> **EXERCISE**
What is the number of lines in the following data that contain "does"? Answer with the number alone.
━━ SOURCE DATA
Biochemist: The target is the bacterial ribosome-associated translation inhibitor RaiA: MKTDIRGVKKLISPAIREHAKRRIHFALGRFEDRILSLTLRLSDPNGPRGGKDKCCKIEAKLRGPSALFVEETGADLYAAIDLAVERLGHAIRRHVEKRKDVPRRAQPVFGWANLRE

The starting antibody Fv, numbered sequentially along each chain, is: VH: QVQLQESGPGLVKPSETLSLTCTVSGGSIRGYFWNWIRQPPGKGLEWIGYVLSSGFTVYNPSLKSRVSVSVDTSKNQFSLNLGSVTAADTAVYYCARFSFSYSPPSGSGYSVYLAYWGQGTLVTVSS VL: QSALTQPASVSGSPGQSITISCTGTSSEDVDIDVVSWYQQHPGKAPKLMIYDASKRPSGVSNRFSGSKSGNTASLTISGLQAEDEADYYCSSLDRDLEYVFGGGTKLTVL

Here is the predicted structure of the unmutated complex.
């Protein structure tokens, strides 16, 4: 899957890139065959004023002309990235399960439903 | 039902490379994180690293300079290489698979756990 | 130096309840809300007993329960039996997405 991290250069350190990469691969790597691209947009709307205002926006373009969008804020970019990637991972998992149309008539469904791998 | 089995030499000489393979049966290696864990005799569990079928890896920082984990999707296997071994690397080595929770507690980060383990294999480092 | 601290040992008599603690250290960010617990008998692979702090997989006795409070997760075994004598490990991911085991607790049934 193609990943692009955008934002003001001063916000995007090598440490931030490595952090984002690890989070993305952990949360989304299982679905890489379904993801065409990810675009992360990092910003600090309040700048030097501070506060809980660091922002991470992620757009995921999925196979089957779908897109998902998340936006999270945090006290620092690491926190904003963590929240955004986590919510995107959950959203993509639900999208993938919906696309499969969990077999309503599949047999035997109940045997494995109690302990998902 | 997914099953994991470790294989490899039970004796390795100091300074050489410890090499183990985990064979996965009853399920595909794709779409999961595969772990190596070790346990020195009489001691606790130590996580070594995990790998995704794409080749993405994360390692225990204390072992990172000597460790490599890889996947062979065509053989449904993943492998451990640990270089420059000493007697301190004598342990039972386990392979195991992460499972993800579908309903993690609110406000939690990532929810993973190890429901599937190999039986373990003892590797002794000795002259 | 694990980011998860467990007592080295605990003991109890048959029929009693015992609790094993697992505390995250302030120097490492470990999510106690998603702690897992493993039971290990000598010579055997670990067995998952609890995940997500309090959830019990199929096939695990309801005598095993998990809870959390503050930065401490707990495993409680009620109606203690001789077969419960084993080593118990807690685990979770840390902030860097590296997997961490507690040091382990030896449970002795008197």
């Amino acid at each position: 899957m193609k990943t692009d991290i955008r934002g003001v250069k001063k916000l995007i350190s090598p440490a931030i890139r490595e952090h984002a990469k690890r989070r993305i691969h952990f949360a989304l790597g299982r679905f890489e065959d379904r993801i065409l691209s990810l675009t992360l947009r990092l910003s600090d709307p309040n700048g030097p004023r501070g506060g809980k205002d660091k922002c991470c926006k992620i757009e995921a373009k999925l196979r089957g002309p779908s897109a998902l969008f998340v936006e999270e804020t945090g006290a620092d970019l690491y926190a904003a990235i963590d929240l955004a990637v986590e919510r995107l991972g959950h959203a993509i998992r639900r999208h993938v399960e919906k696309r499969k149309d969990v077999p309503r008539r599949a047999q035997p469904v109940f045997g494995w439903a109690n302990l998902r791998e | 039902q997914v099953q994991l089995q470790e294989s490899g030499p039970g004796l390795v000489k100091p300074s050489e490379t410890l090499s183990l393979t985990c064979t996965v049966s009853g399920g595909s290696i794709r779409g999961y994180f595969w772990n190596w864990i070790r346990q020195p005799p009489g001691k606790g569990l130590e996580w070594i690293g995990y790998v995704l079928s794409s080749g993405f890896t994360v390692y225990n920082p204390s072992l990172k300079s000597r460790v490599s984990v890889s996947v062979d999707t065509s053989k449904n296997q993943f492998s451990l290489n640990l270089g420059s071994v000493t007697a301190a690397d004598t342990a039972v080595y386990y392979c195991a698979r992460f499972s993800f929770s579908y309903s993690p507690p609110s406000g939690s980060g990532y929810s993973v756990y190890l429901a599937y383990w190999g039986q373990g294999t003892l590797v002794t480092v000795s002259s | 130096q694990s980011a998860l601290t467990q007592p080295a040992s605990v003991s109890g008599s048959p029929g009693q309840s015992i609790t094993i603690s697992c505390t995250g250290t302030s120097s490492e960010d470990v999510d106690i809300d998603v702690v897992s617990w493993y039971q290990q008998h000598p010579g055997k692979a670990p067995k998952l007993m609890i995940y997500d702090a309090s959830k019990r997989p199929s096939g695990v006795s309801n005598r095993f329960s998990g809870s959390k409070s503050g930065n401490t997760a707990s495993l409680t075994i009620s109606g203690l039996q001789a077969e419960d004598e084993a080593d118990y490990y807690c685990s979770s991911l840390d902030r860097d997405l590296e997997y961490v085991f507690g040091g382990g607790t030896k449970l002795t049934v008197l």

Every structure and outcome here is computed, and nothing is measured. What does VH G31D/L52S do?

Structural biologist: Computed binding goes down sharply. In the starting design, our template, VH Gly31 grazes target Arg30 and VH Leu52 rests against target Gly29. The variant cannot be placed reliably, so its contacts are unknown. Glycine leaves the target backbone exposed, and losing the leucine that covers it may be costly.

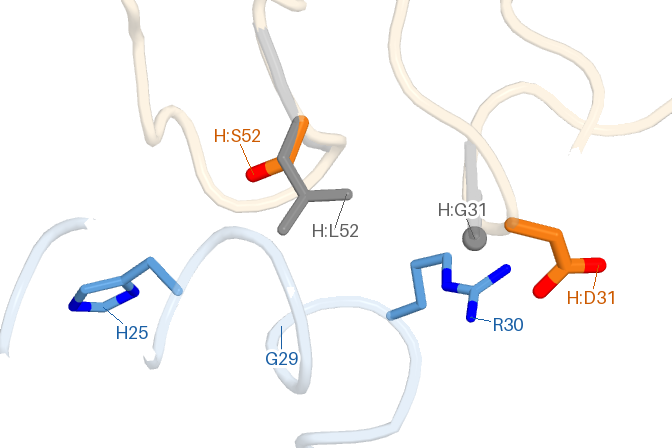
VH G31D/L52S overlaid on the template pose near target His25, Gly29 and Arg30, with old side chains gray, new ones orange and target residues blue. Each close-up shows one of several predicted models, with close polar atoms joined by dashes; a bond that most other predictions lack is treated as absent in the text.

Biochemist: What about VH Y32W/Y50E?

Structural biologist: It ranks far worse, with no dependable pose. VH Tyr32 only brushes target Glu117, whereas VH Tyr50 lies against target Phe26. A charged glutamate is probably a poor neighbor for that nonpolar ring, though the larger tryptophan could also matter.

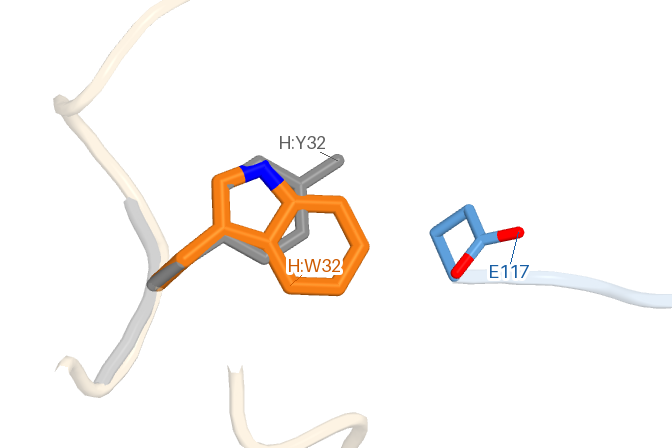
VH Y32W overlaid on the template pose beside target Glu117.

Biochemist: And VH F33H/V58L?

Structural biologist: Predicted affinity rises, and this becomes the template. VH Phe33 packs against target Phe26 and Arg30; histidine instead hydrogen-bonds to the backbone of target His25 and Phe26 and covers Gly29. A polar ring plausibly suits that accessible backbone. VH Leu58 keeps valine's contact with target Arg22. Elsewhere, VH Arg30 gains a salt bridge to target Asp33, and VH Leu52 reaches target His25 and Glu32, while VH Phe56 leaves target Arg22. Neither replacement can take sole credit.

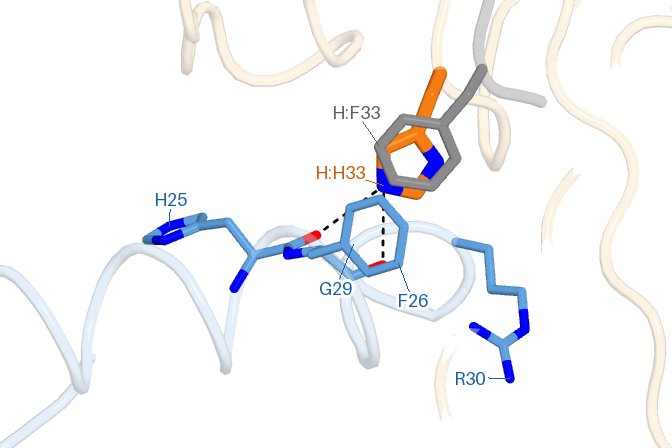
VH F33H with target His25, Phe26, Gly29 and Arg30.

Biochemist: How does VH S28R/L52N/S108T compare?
━━━━
> **SOLUTION FOR THIS TASK**
2